As a young woman, Mankiller helped develop programs on both sides of the Bay for people struggling to adjust to life off the reservation. With few other American Indians in their schools and neighborhoods, relocated children and families often felt isolated and lost, said Janet King, who directs a program at Oakland's Native American Health Center for children who have experienced trauma.
"Native children were dropping out at the elementary school level," King said.
King said that Mankiller was instrumental in creating "another kind of community" for American Indians and that she created places for children to learn about their history in a way that wasn't taught in public schools.
"Wilma knew how difficult it was to go to school as a native person," King said.

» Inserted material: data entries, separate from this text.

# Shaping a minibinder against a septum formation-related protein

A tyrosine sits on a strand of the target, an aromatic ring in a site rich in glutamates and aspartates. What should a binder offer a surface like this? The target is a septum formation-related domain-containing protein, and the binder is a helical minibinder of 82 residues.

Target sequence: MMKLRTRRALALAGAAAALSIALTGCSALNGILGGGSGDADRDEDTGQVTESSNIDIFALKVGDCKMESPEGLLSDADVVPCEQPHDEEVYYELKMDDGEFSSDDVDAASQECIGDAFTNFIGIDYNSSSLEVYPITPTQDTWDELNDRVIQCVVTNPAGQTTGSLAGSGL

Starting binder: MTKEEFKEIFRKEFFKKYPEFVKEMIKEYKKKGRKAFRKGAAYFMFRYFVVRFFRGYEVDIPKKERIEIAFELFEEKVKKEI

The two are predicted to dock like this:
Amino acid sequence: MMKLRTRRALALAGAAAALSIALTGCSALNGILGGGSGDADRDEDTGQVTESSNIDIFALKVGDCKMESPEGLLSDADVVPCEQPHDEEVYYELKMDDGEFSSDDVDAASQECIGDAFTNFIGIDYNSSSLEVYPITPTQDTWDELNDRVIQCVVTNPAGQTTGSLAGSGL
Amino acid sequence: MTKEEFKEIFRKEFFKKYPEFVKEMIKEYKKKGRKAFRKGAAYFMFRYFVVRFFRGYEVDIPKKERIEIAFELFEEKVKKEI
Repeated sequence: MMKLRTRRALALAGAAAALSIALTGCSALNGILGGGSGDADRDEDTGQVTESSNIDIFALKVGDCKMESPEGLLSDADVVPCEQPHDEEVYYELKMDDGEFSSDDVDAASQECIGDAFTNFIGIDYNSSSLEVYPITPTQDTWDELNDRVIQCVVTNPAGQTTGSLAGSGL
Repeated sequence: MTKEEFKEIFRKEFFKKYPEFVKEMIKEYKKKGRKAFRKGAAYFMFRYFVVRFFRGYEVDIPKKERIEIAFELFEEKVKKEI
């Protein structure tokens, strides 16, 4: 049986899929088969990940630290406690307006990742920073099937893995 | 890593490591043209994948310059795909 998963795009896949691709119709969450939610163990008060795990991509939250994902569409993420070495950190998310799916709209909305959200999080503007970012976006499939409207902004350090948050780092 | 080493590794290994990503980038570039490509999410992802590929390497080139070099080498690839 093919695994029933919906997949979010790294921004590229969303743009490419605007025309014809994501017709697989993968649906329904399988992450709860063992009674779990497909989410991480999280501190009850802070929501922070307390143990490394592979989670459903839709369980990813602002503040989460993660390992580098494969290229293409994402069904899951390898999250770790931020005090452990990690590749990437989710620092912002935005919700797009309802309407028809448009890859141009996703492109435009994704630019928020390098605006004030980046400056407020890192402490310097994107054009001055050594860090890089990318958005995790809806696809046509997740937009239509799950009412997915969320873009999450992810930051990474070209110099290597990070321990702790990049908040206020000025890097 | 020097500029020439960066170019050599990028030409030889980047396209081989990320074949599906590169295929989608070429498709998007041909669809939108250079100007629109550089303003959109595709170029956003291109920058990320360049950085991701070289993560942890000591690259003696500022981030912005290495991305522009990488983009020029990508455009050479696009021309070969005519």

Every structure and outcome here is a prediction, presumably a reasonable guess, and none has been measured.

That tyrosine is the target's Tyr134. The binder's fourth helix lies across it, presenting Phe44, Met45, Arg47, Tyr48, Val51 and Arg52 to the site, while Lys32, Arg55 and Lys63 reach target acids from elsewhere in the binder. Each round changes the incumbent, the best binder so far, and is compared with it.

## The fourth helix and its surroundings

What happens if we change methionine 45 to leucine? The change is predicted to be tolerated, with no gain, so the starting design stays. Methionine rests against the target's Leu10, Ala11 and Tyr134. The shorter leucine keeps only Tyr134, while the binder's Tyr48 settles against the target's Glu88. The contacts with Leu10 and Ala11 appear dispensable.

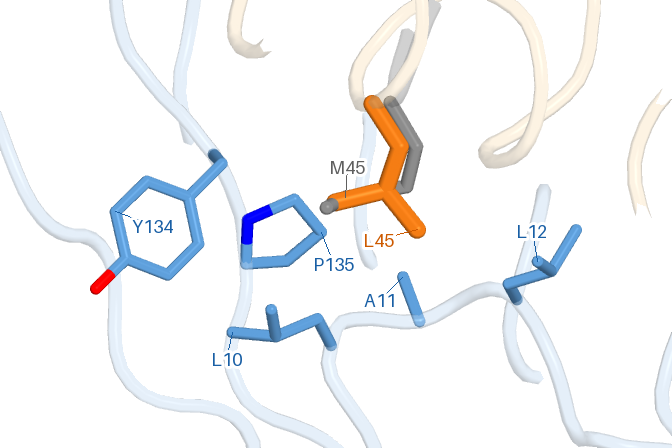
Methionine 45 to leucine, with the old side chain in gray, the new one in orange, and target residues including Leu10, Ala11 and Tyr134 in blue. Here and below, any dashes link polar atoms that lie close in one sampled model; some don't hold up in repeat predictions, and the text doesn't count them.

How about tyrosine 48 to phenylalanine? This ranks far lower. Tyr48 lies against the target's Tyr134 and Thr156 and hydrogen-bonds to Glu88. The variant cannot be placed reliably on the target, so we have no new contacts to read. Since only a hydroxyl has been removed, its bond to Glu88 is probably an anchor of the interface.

"When she spoke, people really listened," said her friend Marilyn St. Germaine, of Alameda.
As director of the Native American Youth Center on East 14th Street in Oakland, not far from where the Native American Health Center is now, Mankiller publicly criticized the Oakland school system.
"Oakland public school services are just inadequate for American Indian students," she told a Tribune reporter for an article published in 1977.
Mankiller worked with the school district to develop those programs, including a public child care center that St. Germaine said has since been dismantled. About 175 Oakland public school students identified themselves as American Indian in 2008, less than one-half of a percent of the school district's enrollment.
St. Germaine said her friend's experience in an urban housing project shaped her as a leader. "She understood not only Indians, I think, but the plight of minority people because she grew up in Hunters Point," St. Germaine said.
Mankiller's activism began in earnest in 1969, when she took part in a 19-month occupation of Alcatraz Island, claiming it as Indian land. The goal was to build a cultural center on the island, which was no longer housing prisoners.
Her friend Jerry Roybal, of Sonoma, was there. He described the occupation as "the real genesis, the awakening" of the American Indian Movement, in which Mankiller and others would play a key role.
Roybal said it was during Mankiller's years in the Bay Area that she acquired a deep knowledge of constitutional, federal and administrative law that she would draw from as chief. She led the Cherokee Nation of Oklahoma between 1985 and 1995, expanding health and social services for children and families. In 1998, President Bill Clinton awarded her the Presidential Medal of Freedom, the highest civilian honor.
"She was one of the few people I know that was a real Indian in the traditional sense: that you are a service to the community and you don't do it for yourself," Roybal said.
Health problems long had plagued Mankiller, who died of pancreatic cancer, according to The Associated Press.
"She's in a good place now," Roybal said. "Her suffering's over."